How do you do dosimetry?
Total Body Irradiation
- TLD sachets at several location on patient
- Additional sachets irradiated at known dose for clibration
- Results compared to expected
2 Types of film dosimetry?
- Radiographic
- Radiochromic (GafC)
Advantages of Film?
- Good spat res
- Convenient for QA and commisioning
- Calibrated for absolute dose
- Geometry is good for dose mapping (thin, flat, large area)
Disadvantgaes of Film?
- Wet processing, not very consistent
- Sensitivity is energy dependent (PE proportial to z^3)
- dose is sensitive to scan parameters
How does Radiographic film work?
- Silver halide crystals become opaque when irradiated
- Detected optically
- Optical density vs Dose = charichteristic curve
How does Radiochromic film (GafC) work?
- Exposure causes reaction between polymers, transparent layer becomes opaque in proportion to dose
- Self-developing & scanned (direction is impoertant)
- Sensitivity independent of energy
- Expensive
- Tissue equiv
- Can go in water
Uses of Gafc
- Star shots (isocentric test)
- PDD for shallow depths
- Light vs rad field size
- Picket fence tests
Chemical Dosimetry principles
- Ionising radiation = cascade of secondary electrons, tranfers energy to molecules, ionisation excitation and breaking of chemical bonds
- Reactive species produce stable products that you measure
Two types of chemical dosimetry
- Fricke Solutions - Radiation oxidises fe2+ to fe3+. Absorption specrophotometry used to assess ratio proprtional to dose. 3D dose distribution.

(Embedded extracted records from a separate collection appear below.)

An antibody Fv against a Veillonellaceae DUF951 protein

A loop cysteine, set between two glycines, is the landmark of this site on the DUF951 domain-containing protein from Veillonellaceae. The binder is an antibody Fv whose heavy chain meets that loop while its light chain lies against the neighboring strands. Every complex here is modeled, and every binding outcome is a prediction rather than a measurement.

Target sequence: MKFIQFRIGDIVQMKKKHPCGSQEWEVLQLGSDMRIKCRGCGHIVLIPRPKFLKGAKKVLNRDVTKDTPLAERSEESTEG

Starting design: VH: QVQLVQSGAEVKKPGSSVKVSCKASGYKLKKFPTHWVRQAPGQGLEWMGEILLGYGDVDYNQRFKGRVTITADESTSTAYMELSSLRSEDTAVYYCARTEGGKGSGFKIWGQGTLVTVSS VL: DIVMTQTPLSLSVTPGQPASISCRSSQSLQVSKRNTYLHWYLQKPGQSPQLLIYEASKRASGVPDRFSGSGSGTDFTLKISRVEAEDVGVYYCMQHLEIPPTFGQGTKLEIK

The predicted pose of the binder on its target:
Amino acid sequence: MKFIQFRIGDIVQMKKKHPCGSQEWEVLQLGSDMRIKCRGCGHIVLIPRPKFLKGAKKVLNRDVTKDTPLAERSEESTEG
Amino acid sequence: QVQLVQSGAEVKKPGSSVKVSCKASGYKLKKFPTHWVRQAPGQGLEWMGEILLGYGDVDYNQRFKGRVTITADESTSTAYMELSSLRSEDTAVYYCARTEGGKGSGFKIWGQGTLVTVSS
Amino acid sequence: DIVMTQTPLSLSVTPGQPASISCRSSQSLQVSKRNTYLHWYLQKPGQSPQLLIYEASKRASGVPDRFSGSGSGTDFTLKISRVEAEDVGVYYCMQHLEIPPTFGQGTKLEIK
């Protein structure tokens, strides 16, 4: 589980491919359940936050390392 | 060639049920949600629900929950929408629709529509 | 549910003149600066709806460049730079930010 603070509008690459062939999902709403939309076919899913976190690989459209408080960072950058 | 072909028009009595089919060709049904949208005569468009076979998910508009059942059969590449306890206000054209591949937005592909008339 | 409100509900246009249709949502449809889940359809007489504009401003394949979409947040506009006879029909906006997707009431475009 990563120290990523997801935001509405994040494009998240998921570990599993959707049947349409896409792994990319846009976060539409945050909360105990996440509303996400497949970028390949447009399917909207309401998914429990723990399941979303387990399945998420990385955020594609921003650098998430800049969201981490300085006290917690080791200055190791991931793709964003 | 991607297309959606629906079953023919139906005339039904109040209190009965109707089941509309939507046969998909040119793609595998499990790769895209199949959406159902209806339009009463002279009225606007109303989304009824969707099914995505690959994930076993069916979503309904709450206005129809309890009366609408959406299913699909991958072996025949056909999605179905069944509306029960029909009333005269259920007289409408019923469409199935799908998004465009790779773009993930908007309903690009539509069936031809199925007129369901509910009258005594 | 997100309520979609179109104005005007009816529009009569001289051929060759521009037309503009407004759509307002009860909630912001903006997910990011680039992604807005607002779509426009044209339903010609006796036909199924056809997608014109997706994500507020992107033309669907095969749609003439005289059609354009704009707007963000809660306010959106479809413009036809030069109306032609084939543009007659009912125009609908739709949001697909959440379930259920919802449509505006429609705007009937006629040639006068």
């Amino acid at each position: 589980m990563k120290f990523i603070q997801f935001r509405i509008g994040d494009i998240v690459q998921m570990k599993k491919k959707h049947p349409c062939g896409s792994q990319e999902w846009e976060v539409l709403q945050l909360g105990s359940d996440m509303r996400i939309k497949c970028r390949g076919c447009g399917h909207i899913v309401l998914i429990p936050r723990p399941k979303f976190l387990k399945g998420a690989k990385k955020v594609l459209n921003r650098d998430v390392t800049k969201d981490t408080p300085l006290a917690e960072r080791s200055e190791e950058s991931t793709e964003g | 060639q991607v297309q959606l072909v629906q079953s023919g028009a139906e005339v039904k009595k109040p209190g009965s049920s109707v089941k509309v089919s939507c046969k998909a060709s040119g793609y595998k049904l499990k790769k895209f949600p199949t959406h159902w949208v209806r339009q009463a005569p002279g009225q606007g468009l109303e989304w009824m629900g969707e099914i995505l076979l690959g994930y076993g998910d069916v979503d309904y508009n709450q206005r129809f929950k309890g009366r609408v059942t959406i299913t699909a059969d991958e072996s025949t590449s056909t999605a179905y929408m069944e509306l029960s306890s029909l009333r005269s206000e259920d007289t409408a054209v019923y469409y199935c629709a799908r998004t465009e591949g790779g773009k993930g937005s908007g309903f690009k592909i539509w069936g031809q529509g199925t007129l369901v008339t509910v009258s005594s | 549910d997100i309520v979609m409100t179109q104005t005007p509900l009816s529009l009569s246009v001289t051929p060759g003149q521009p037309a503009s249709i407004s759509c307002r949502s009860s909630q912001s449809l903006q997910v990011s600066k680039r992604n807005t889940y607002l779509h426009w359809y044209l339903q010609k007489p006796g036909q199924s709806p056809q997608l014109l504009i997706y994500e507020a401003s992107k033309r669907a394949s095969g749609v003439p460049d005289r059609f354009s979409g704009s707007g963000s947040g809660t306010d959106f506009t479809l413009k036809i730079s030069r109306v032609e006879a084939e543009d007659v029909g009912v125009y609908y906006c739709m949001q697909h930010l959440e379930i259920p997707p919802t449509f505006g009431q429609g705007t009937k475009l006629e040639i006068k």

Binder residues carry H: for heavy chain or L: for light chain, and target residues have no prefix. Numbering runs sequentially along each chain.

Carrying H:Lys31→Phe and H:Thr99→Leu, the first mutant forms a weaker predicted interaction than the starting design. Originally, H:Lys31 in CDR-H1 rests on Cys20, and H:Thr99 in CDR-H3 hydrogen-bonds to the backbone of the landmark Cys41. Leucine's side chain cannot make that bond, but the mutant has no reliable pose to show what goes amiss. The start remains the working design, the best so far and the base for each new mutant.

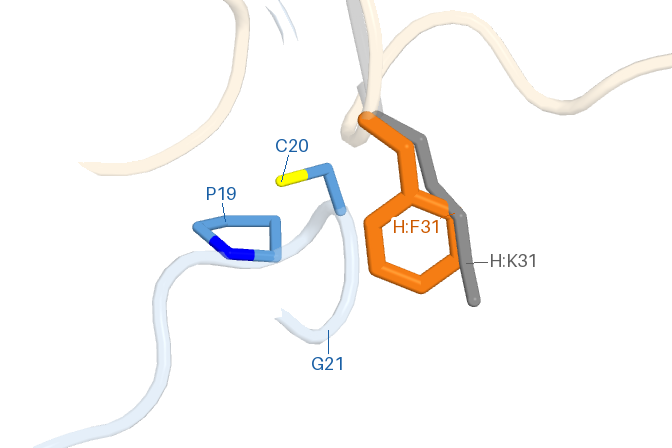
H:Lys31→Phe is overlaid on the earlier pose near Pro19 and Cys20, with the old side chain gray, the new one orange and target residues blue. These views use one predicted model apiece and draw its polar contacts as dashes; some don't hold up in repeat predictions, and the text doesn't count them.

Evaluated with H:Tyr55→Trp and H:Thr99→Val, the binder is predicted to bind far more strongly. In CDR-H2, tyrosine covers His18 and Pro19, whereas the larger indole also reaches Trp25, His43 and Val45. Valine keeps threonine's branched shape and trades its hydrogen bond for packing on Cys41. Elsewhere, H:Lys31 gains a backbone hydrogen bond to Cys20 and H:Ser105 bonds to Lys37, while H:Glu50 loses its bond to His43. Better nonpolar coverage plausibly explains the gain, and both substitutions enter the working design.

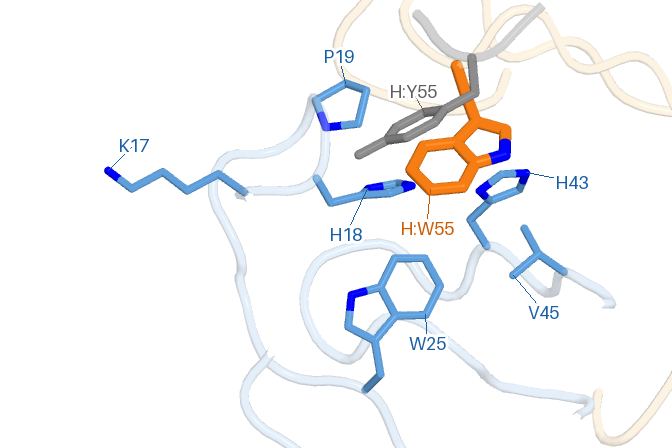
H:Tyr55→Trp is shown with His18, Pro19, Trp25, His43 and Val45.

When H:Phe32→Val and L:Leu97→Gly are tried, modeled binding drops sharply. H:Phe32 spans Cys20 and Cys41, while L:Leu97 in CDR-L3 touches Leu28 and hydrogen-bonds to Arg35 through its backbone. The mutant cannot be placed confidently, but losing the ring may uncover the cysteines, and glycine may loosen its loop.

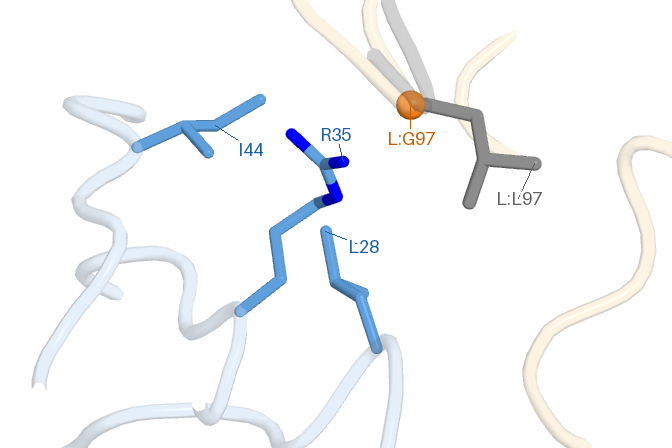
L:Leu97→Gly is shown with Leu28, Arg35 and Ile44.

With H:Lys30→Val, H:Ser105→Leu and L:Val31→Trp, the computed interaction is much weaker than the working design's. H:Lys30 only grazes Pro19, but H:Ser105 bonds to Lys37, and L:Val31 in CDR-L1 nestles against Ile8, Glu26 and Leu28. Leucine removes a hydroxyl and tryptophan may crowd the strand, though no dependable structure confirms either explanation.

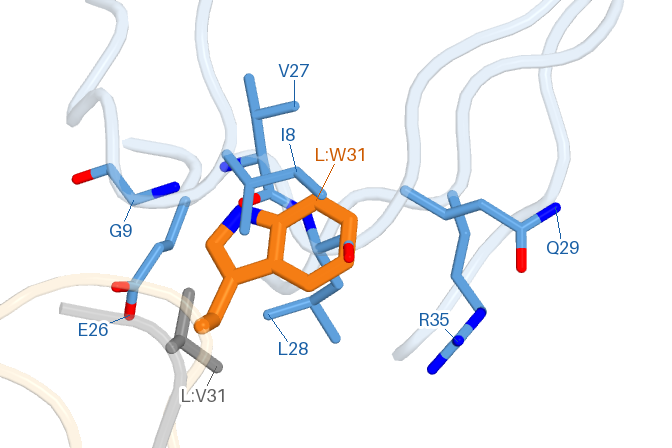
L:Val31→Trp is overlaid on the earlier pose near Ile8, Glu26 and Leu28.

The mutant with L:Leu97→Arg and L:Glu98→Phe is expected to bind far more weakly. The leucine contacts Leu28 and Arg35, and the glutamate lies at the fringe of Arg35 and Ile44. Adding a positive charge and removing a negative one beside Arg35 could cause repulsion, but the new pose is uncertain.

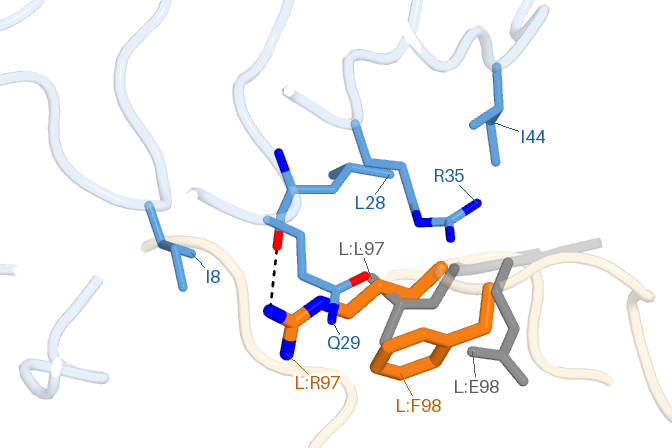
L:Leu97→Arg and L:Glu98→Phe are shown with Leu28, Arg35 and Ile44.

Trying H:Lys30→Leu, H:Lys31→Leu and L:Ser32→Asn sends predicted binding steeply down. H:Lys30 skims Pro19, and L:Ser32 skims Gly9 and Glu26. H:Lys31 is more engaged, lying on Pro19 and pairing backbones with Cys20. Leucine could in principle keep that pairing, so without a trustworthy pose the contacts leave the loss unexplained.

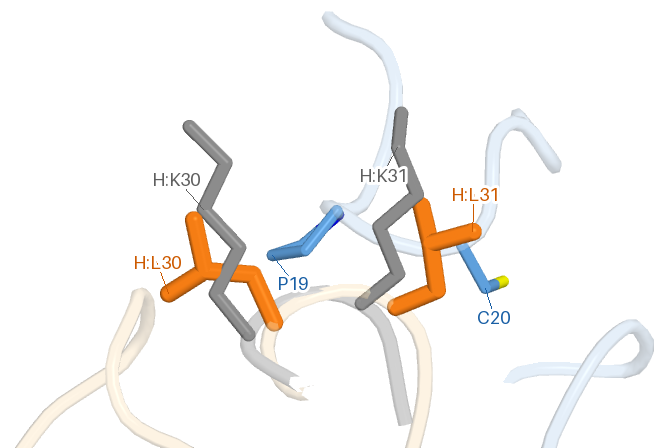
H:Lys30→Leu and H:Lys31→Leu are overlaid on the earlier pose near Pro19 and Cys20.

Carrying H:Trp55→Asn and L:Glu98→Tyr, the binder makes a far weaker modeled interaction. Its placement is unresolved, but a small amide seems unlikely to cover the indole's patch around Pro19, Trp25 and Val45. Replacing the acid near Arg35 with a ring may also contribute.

- Alanine - Solid-state cylindrical pellets, irradiation = free radicals, dose determine from EPR spectrum. Used for individual patient dosimetry
Why are chambers better than TLD film and chemical methods?
Other methods are:
- Fiddly & time consuming
- Need calibrations
- Cosly
- Full of errors
Only realy useful as checks in QA or audit.